Records to process —

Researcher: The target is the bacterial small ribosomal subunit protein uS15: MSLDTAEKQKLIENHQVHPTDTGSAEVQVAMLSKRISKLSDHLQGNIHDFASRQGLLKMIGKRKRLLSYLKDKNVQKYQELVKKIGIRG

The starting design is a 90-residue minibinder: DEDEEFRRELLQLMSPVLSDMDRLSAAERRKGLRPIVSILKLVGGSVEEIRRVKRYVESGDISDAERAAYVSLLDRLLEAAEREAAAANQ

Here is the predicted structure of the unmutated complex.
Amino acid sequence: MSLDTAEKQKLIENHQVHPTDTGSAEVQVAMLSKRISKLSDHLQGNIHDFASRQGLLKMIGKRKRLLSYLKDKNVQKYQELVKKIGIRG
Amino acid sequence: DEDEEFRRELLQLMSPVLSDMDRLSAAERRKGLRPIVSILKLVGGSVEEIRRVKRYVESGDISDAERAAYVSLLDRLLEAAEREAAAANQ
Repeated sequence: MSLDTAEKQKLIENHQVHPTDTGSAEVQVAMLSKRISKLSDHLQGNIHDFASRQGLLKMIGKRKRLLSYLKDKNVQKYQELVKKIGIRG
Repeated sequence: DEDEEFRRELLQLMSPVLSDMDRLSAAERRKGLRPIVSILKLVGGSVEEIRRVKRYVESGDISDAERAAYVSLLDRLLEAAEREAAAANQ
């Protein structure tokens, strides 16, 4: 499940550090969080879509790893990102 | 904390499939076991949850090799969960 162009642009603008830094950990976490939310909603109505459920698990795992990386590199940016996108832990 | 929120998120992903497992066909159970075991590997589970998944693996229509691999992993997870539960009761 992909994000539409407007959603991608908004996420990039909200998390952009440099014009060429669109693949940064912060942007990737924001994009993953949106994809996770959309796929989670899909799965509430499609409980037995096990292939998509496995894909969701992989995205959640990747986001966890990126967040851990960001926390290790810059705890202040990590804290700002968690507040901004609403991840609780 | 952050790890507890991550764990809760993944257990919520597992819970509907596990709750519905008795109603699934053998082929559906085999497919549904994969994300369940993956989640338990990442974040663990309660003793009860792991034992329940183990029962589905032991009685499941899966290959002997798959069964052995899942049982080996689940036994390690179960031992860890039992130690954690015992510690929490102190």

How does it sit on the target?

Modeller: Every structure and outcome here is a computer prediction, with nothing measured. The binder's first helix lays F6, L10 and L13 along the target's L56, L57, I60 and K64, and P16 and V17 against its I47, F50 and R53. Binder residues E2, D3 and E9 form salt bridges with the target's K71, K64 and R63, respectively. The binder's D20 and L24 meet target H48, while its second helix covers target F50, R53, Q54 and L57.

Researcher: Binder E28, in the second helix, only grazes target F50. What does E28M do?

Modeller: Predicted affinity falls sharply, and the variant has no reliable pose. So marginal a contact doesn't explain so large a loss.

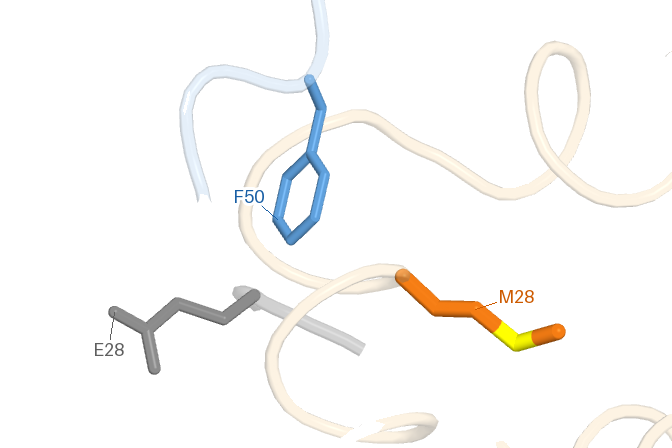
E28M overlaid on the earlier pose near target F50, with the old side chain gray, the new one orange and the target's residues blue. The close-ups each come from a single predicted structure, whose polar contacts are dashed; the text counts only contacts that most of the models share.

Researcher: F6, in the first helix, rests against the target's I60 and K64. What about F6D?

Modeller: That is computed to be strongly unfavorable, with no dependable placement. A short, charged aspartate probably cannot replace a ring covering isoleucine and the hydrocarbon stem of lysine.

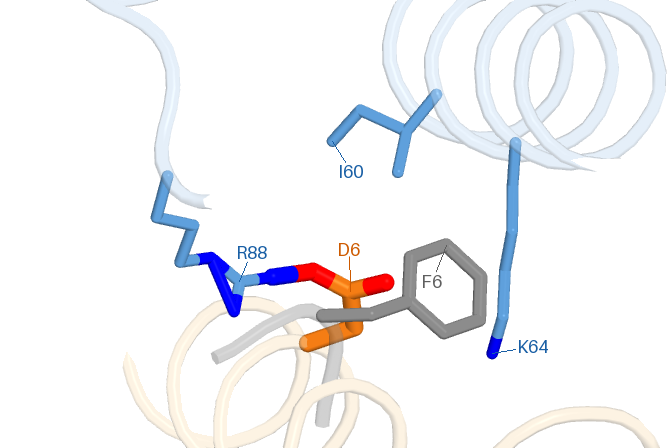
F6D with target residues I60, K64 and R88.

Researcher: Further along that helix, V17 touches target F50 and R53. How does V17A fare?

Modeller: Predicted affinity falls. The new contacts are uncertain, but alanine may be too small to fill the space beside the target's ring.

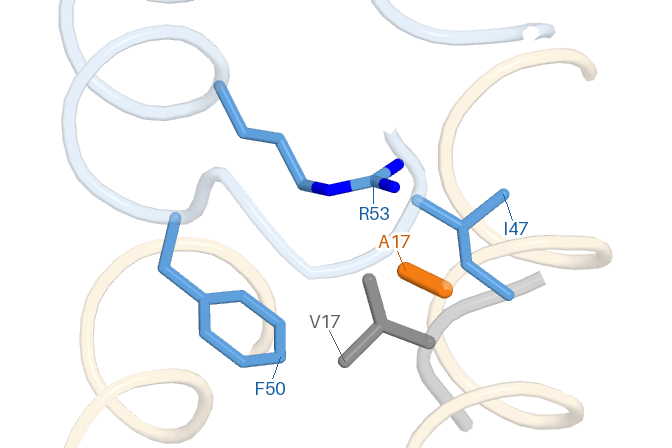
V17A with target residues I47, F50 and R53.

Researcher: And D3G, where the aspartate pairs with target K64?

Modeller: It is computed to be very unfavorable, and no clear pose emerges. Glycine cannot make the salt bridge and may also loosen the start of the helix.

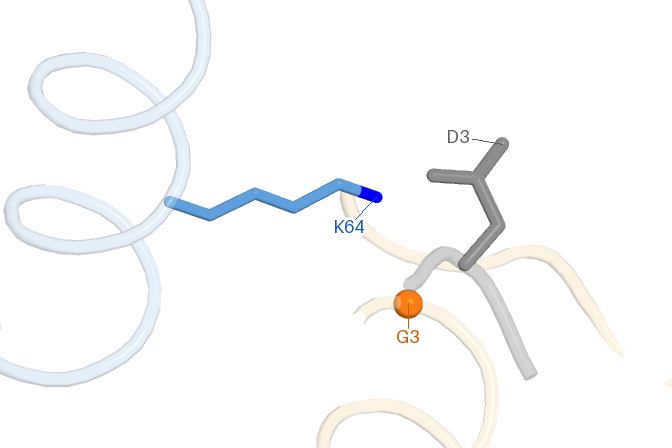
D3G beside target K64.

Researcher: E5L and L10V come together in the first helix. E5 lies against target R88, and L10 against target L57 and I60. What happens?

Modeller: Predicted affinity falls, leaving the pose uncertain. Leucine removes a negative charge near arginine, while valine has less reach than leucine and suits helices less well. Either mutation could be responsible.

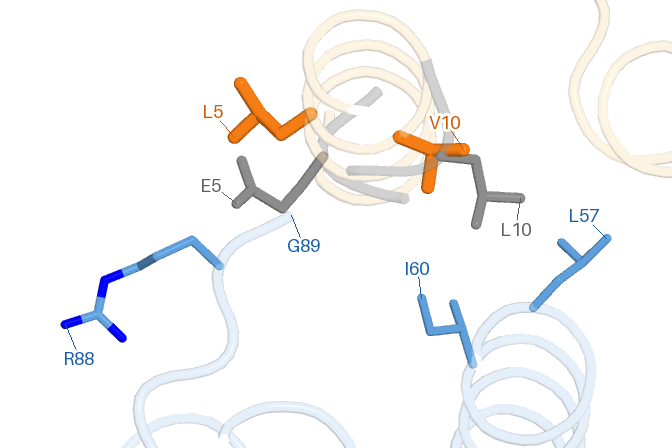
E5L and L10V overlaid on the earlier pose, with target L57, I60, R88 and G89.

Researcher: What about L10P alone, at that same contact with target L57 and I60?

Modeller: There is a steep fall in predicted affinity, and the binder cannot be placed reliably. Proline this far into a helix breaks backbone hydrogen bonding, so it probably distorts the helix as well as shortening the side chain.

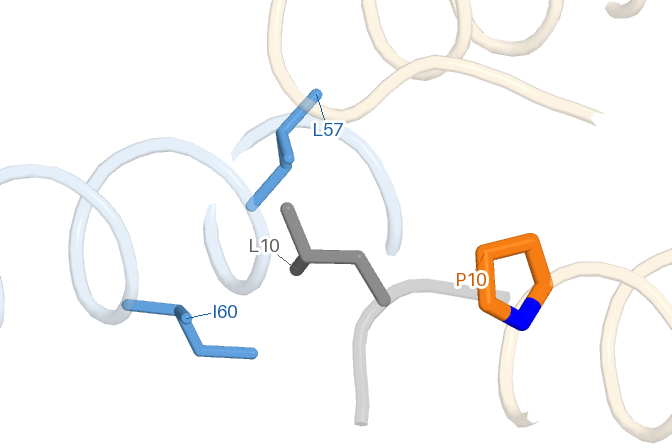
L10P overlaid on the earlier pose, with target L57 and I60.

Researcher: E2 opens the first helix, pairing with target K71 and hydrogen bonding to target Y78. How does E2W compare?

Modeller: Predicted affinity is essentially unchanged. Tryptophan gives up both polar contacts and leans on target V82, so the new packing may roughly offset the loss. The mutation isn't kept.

Try it —
From the records above, transcribe exactly the lines starting at the one containing "Modeller: That is" and ending at the one containing "F6D with target residues I60, K64 and R88.". Skip the pictures.

Reply to the task —
Modeller: That is computed to be strongly unfavorable, with no dependable placement. A short, charged aspartate probably cannot replace a ring covering isoleucine and the hydrocarbon stem of lysine.

F6D with target residues I60, K64 and R88.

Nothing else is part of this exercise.